▸ **Exercise directions**
The required output is the exact run of lines below that opens at the line with "Every verdict on" and closes at the line with "The modelled site".

Records from a dataset
• • • • •
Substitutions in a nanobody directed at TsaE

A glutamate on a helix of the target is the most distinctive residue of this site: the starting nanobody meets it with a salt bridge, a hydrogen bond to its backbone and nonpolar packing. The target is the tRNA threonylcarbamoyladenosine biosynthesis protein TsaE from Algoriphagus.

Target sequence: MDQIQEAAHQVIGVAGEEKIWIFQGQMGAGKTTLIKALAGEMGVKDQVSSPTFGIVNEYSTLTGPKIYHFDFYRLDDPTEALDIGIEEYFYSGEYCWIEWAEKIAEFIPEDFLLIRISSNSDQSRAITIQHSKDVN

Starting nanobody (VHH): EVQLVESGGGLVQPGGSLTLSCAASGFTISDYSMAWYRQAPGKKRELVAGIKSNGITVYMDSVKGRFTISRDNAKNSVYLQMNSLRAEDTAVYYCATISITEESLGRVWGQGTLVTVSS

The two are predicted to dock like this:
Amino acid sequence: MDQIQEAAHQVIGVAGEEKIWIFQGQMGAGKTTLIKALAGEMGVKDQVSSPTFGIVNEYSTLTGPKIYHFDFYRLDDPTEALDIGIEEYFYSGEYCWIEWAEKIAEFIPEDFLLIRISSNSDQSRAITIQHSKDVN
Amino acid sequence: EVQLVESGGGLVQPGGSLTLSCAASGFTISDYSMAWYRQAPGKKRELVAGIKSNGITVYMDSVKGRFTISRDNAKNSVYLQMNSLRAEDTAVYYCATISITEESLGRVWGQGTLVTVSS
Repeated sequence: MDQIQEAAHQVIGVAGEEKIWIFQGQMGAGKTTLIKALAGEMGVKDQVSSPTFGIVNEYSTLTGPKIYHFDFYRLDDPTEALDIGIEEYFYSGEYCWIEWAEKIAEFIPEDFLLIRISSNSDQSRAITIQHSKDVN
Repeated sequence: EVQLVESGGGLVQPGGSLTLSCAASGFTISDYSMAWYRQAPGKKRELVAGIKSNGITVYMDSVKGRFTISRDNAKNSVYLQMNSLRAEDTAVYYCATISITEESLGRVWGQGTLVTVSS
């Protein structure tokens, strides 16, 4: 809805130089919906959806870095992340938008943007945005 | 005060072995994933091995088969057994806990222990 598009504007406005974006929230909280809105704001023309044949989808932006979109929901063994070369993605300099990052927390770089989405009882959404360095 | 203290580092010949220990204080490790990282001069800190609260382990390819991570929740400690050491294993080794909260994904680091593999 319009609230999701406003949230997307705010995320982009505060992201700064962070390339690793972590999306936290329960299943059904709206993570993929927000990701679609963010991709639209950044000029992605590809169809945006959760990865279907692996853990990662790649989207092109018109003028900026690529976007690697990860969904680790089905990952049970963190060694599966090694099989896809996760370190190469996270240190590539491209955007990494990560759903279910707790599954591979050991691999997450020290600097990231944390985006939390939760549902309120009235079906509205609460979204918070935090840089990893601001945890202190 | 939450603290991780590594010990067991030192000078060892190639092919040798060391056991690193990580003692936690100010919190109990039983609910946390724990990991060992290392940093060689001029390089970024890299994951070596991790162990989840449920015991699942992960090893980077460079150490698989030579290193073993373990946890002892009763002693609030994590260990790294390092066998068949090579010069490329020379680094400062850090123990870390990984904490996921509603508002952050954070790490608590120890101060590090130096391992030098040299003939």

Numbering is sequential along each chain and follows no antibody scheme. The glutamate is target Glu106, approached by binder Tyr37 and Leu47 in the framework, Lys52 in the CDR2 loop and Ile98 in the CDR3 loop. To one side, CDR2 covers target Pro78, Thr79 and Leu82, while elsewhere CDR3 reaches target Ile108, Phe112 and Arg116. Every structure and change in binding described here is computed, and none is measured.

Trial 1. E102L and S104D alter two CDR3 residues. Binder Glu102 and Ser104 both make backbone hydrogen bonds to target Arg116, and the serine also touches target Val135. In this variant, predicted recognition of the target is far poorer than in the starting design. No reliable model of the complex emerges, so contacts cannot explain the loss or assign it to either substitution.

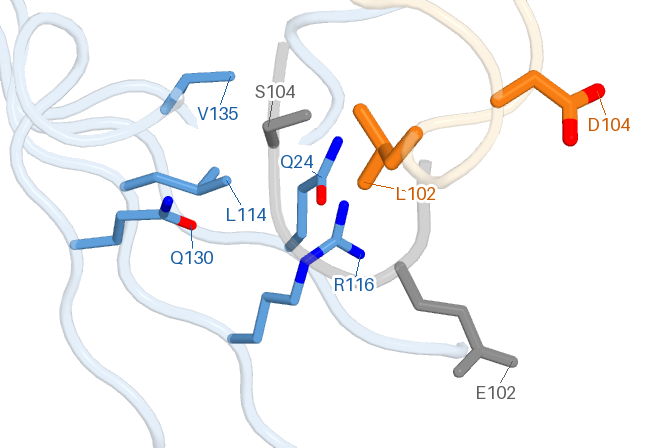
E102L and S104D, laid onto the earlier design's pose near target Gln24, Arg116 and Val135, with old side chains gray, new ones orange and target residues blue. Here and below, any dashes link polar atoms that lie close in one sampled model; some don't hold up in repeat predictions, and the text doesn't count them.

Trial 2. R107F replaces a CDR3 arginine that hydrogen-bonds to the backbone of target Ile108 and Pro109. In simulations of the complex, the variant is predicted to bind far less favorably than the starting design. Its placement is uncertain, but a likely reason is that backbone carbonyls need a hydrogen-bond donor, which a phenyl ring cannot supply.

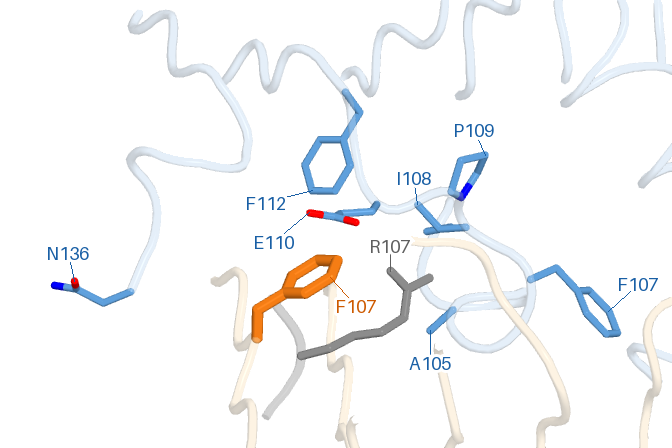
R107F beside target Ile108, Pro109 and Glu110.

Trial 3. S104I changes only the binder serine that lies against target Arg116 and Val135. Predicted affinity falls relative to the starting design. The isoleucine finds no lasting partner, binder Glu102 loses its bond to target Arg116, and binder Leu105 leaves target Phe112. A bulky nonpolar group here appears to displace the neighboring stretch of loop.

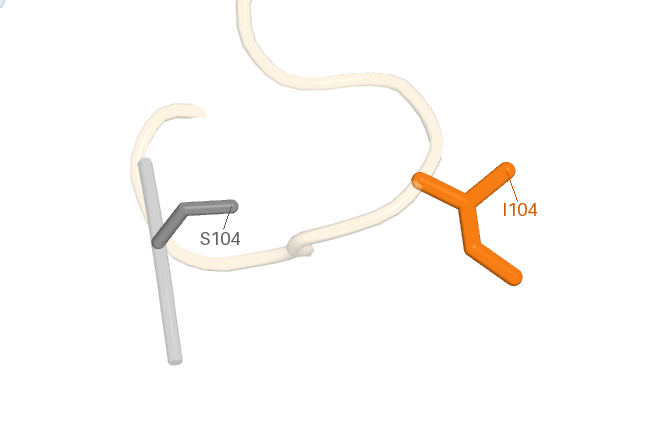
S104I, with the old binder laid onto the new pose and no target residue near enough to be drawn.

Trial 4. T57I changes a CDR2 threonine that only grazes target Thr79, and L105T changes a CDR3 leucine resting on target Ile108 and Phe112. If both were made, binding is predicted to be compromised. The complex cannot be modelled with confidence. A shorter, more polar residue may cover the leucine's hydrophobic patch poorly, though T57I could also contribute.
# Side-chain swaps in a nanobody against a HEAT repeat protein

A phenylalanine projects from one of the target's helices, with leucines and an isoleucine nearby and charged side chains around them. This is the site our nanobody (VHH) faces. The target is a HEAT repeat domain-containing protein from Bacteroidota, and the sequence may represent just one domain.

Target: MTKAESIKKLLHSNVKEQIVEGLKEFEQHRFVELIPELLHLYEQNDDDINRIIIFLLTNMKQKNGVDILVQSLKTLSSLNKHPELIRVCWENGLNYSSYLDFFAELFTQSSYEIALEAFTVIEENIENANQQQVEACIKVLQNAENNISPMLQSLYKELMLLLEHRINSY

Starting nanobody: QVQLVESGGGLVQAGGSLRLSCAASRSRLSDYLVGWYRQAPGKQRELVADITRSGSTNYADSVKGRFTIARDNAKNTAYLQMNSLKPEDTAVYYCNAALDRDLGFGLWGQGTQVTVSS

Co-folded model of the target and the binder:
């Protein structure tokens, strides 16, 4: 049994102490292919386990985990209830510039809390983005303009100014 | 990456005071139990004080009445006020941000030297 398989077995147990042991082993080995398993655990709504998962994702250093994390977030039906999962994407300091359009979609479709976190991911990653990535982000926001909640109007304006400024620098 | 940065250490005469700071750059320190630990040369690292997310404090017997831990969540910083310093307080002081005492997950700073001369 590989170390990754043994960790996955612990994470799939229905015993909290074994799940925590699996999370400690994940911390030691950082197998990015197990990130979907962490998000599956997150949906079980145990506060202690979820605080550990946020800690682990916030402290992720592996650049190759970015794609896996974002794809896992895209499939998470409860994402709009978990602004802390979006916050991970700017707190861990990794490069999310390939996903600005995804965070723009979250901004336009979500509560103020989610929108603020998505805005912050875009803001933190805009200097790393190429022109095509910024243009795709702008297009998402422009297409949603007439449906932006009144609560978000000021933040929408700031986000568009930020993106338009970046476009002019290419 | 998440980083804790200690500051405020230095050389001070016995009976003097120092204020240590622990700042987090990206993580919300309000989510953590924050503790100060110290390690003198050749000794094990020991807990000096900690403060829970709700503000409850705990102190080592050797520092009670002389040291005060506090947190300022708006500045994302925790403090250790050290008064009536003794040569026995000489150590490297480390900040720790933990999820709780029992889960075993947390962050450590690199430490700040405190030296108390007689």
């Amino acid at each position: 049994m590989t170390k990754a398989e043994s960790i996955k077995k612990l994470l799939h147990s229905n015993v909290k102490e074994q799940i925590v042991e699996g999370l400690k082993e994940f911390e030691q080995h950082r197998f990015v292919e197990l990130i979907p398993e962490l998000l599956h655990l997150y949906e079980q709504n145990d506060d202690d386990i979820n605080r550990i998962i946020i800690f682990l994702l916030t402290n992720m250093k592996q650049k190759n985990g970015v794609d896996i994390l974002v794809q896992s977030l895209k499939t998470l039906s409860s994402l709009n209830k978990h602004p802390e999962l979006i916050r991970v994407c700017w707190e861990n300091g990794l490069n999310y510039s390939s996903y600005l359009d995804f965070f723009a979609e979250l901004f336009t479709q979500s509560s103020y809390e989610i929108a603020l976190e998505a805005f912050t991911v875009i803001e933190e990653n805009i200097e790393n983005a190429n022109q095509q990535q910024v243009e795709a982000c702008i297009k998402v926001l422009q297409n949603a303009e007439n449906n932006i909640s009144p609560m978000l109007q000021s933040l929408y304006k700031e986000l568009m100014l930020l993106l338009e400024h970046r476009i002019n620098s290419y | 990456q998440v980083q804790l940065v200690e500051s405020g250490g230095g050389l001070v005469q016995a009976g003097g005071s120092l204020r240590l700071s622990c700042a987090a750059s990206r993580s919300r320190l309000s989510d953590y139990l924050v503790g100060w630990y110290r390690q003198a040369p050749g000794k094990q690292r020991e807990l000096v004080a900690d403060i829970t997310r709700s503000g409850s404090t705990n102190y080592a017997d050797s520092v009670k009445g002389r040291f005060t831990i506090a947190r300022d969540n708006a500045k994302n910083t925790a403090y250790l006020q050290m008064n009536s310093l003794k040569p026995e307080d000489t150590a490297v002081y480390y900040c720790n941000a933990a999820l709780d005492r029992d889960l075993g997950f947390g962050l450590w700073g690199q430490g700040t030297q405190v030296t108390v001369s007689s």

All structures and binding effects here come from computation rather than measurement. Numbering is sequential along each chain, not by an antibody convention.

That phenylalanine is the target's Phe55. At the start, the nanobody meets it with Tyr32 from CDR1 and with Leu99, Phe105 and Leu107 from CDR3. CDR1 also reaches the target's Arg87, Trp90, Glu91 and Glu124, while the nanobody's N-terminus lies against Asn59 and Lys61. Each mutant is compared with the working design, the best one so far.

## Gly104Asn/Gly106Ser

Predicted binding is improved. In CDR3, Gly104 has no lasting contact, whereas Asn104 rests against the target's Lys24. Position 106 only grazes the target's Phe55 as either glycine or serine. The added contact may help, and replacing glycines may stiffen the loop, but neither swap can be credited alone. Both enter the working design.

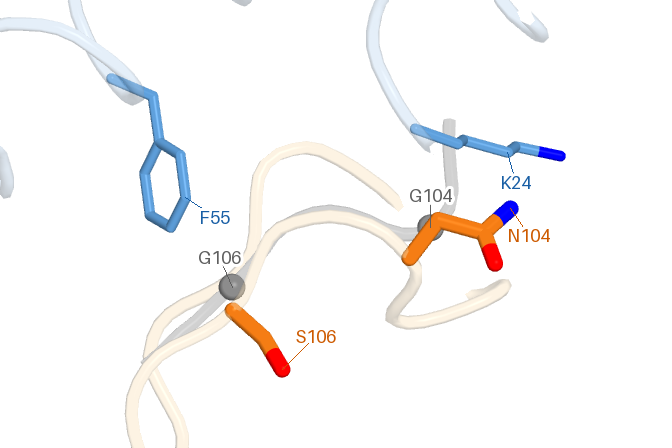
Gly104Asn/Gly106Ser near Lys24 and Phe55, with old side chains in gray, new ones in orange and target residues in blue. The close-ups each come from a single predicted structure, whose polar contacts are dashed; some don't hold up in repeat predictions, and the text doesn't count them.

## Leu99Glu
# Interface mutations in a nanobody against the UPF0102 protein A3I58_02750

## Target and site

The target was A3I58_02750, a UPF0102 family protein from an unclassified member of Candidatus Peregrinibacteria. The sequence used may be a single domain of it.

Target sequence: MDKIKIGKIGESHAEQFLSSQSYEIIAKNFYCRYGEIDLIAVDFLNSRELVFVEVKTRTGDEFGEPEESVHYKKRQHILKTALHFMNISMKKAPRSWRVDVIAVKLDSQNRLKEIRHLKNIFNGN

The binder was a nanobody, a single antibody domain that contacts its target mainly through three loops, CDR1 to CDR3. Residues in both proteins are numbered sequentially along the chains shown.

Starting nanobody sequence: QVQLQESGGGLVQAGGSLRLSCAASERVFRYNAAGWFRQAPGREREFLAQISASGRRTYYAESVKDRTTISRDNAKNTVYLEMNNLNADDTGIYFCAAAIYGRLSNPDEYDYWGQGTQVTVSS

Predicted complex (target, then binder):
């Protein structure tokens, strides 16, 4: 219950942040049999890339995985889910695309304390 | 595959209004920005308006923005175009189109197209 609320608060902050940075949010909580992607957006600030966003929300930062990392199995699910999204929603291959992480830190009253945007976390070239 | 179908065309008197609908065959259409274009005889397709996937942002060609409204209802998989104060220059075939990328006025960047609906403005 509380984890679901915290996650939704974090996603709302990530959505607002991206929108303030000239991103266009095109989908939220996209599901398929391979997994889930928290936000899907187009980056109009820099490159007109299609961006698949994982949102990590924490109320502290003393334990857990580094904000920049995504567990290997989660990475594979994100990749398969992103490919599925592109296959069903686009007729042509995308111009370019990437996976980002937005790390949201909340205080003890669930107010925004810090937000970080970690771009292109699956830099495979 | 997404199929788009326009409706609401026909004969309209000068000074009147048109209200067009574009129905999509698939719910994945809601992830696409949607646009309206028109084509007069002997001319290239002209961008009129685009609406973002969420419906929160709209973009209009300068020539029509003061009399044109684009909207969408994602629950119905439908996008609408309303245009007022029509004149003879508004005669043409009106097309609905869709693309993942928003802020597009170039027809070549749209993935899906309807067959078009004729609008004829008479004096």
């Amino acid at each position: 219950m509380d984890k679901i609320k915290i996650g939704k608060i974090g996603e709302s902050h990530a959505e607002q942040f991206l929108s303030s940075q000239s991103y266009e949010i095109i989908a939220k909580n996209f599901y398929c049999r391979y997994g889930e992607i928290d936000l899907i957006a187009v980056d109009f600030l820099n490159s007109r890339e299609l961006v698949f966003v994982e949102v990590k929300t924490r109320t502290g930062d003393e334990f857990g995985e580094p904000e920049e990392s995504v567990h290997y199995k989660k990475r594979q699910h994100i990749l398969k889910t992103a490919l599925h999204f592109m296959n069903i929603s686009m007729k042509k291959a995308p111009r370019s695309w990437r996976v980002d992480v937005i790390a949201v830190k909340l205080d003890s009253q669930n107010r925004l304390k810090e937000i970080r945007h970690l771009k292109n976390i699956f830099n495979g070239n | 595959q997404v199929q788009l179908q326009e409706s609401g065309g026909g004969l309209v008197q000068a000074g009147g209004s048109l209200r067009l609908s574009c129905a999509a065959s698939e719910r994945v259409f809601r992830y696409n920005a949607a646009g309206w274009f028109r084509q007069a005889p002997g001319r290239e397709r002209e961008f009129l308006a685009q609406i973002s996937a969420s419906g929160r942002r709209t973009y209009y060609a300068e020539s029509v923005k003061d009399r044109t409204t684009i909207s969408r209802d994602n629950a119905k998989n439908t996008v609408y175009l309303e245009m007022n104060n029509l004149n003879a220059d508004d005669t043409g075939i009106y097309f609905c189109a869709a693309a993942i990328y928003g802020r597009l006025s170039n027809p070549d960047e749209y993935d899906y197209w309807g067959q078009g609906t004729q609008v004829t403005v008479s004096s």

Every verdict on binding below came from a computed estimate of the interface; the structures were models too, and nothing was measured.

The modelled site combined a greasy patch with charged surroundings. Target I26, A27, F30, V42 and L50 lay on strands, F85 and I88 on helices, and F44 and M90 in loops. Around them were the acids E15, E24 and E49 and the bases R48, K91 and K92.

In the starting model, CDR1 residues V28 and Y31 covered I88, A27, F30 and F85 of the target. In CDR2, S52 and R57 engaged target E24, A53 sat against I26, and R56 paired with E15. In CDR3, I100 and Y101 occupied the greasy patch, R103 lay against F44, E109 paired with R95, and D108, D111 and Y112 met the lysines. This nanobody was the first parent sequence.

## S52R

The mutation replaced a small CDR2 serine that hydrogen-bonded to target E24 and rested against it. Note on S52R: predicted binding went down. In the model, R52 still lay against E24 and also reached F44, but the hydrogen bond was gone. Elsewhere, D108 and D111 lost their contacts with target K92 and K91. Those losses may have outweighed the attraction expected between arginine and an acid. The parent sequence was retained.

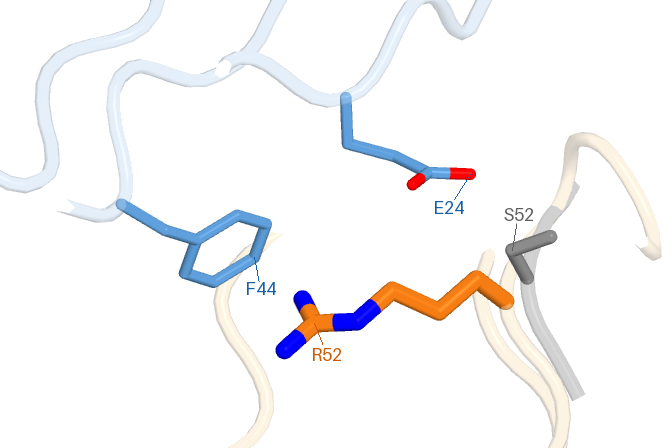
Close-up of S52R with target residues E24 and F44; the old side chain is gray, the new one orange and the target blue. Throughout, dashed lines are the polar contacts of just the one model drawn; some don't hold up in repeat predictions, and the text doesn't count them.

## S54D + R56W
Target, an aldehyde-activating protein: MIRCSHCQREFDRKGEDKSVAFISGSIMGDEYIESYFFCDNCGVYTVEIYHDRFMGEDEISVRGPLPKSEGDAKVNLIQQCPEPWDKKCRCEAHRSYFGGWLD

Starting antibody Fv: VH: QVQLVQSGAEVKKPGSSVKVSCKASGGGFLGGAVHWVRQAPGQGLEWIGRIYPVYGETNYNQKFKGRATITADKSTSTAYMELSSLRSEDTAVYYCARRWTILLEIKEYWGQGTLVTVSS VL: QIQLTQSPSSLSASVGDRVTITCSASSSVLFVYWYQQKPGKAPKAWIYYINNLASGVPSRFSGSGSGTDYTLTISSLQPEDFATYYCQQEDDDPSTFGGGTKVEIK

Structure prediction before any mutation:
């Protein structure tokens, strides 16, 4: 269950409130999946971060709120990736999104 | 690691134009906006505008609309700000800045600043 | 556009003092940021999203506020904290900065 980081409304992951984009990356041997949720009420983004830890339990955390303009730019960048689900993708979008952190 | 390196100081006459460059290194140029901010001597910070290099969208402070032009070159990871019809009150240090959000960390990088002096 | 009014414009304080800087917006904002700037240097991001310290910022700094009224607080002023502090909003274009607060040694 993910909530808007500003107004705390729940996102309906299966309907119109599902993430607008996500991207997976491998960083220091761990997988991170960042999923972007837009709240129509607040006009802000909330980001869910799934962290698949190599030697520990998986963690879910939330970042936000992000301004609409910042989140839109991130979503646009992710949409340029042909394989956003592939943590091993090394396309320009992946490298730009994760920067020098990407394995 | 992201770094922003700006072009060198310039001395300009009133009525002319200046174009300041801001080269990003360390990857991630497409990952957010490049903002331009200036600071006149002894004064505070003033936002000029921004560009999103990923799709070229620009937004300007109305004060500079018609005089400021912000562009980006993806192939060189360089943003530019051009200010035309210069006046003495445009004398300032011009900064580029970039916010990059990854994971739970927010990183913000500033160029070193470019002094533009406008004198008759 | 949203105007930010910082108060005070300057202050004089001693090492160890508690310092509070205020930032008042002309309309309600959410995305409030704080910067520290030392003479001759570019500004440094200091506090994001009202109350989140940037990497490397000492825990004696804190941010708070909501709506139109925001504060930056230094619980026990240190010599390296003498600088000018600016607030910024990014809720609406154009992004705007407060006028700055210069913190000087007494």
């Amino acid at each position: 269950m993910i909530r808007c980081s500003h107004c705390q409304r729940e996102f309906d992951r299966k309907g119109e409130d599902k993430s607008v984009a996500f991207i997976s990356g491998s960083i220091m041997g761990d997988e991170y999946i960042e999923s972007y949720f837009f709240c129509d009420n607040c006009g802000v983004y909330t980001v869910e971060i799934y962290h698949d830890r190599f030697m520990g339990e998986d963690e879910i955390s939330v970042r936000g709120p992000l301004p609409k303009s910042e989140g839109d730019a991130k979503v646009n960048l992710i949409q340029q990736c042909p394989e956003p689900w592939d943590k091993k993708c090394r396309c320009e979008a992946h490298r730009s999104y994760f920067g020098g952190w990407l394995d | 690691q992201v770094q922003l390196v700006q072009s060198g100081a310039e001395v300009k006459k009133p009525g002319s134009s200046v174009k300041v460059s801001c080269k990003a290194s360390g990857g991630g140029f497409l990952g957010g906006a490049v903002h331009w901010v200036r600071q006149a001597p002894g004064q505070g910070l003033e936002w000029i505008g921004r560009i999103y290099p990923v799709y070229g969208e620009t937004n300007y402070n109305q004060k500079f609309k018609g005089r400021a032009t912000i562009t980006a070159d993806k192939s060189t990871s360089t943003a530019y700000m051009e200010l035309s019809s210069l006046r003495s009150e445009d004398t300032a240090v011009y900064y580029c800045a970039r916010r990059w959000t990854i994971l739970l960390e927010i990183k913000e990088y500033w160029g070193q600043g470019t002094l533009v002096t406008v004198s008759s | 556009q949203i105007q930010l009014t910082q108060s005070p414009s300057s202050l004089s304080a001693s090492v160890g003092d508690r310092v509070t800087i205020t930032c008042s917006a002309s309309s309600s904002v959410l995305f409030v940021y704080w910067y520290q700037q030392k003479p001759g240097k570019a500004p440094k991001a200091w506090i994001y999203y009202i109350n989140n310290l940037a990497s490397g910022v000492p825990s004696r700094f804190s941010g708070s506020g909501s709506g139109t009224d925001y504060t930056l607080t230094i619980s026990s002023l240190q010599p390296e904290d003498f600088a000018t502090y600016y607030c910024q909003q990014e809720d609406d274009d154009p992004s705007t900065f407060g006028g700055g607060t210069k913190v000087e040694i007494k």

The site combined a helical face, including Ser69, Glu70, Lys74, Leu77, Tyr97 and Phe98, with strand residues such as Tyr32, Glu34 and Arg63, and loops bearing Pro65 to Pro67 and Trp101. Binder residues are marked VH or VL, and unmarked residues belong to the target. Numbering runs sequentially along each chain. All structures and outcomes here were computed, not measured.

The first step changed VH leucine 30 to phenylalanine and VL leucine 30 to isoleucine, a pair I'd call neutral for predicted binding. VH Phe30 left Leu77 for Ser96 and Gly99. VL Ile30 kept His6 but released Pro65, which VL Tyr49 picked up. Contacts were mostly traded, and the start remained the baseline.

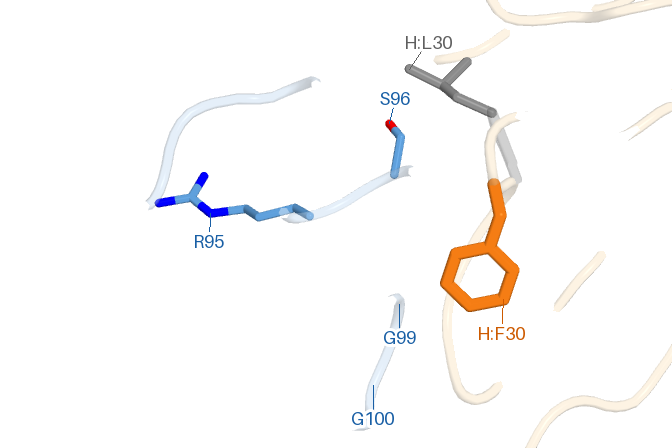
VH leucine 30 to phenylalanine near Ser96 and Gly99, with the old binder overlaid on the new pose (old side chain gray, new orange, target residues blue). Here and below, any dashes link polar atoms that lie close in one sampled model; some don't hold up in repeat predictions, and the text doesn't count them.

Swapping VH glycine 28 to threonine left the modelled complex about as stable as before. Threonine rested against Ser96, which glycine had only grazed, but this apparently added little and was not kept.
• • • • •
▸ **Response**
Every verdict on binding below came from a computed estimate of the interface; the structures were models too, and nothing was measured.

The modelled site combined a greasy patch with charged surroundings. Target I26, A27, F30, V42 and L50 lay on strands, F85 and I88 on helices, and F44 and M90 in loops. Around them were the acids E15, E24 and E49 and the bases R48, K91 and K92.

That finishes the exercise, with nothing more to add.